All zero-length objects are disjoint from one another. Or at least as
many as the number of angels that can dance on the head of a pin.
 
W

WaterWalk

Keith said:
*sniped* <

A quick test of a few systems I happen to have immediate access to
shows that all of them either return a null pointer, or return
distinct values on two successive calls to malloc(0).

As for why this is required, C99 7.20.3p1 says:

If the size of the space requested is zero, the behavior is
implementation-defined: either a null pointer is returned, or the
behavior is as if the size were some nonzero value, except that
the returned pointer shall not be used to access an object.

One aspect of the behavior of malloc() with a non-zero size is that
successive calls return unique values. My interpretation is that this
same behavior is required for non-null results of malloc(0).

The simplest way to implement this is to quietly translate "malloc(0)"
to "malloc(1)".

Does this imply that if an implementation makes malloc(0) return a
non-null pointer, this pointer shall be free()d?
 
C

CBFalconer

WaterWalk said:
Does this imply that if an implementation makes malloc(0) return
a non-null pointer, this pointer shall be free()d?

Yes. Implied by the fact that the malloc subsystem has to keep
track of allocations somewhere, and this necessarily consumes some
sort of storage. free then releases any such.
 
K

Keith Thompson

Stephen Sprunk said:
To the zero-byte object that malloc() allocated :)

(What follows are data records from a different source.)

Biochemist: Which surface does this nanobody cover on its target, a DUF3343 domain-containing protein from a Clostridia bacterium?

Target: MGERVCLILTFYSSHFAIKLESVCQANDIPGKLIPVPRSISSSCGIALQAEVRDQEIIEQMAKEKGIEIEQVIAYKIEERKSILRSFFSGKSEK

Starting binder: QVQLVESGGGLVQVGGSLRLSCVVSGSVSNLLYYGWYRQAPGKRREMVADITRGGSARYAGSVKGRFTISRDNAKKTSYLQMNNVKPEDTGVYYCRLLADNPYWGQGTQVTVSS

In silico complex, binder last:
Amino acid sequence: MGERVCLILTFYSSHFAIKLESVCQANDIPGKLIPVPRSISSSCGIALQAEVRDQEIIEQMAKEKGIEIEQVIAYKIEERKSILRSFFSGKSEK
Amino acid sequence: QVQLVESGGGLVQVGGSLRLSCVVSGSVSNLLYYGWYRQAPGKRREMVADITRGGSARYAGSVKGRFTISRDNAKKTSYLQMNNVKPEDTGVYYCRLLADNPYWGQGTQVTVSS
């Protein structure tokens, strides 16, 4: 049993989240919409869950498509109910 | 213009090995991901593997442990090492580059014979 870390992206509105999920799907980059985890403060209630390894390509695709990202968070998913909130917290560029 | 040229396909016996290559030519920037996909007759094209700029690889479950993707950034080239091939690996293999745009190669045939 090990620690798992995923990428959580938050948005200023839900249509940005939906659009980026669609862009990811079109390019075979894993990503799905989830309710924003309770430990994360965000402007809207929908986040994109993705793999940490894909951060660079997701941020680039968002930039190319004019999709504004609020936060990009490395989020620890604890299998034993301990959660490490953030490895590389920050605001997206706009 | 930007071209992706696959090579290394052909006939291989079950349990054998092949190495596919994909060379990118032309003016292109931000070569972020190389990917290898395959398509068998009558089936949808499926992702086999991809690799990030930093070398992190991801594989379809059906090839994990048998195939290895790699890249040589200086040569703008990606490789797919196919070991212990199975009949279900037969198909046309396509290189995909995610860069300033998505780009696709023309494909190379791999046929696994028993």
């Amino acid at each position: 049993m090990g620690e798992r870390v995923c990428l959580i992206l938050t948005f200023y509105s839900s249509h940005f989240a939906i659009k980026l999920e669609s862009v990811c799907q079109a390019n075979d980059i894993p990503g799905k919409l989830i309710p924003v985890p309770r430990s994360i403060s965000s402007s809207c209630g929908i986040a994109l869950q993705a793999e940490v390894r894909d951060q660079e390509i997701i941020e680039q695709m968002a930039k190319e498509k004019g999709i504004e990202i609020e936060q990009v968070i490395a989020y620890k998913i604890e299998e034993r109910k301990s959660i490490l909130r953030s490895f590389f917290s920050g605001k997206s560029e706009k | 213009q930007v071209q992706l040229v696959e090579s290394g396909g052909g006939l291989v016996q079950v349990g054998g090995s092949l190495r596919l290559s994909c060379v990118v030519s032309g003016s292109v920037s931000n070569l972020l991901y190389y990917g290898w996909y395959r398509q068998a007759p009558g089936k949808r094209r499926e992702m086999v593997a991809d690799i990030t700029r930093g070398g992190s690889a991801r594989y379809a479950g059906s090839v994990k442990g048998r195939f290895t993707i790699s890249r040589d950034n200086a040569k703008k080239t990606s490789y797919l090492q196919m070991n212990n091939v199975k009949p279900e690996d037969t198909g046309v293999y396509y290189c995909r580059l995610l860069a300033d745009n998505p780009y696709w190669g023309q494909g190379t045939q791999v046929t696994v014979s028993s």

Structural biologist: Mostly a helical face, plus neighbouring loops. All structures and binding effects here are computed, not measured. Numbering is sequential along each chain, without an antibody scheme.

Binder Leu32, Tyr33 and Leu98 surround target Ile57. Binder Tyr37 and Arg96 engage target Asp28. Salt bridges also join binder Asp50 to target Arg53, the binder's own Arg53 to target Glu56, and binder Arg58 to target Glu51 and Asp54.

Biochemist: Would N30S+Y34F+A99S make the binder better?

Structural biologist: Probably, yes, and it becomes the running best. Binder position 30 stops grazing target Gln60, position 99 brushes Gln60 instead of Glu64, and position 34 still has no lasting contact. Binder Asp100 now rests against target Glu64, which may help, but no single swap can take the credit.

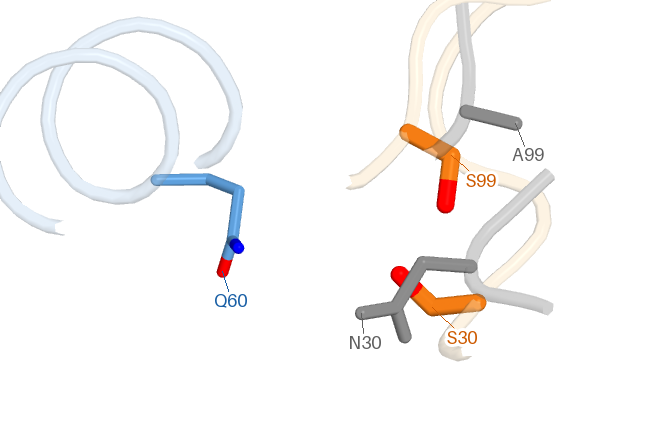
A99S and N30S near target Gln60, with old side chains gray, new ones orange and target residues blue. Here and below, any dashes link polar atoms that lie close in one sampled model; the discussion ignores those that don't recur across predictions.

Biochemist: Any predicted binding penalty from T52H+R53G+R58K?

No, to the at-least-one-byte object that malloc() allocated (but that
you're not allowed to access).
Of course, asking for details about a zero-byte object is pointless,
since an object of zero bytes has no properties other than an
address. It's like asking about properties of a object of type void
(and I don't mean void*).

There are no objects of type void.
Harald's comment about being able to increment a pointer to a
zero-byte object is interesting, though. Should that be legal? IMHO,
the pointer already points to the byte after the end of the object
when you get it, and it'd be UB to try to increment it -- or decrement
it.

C doesn't support zero-byte objects.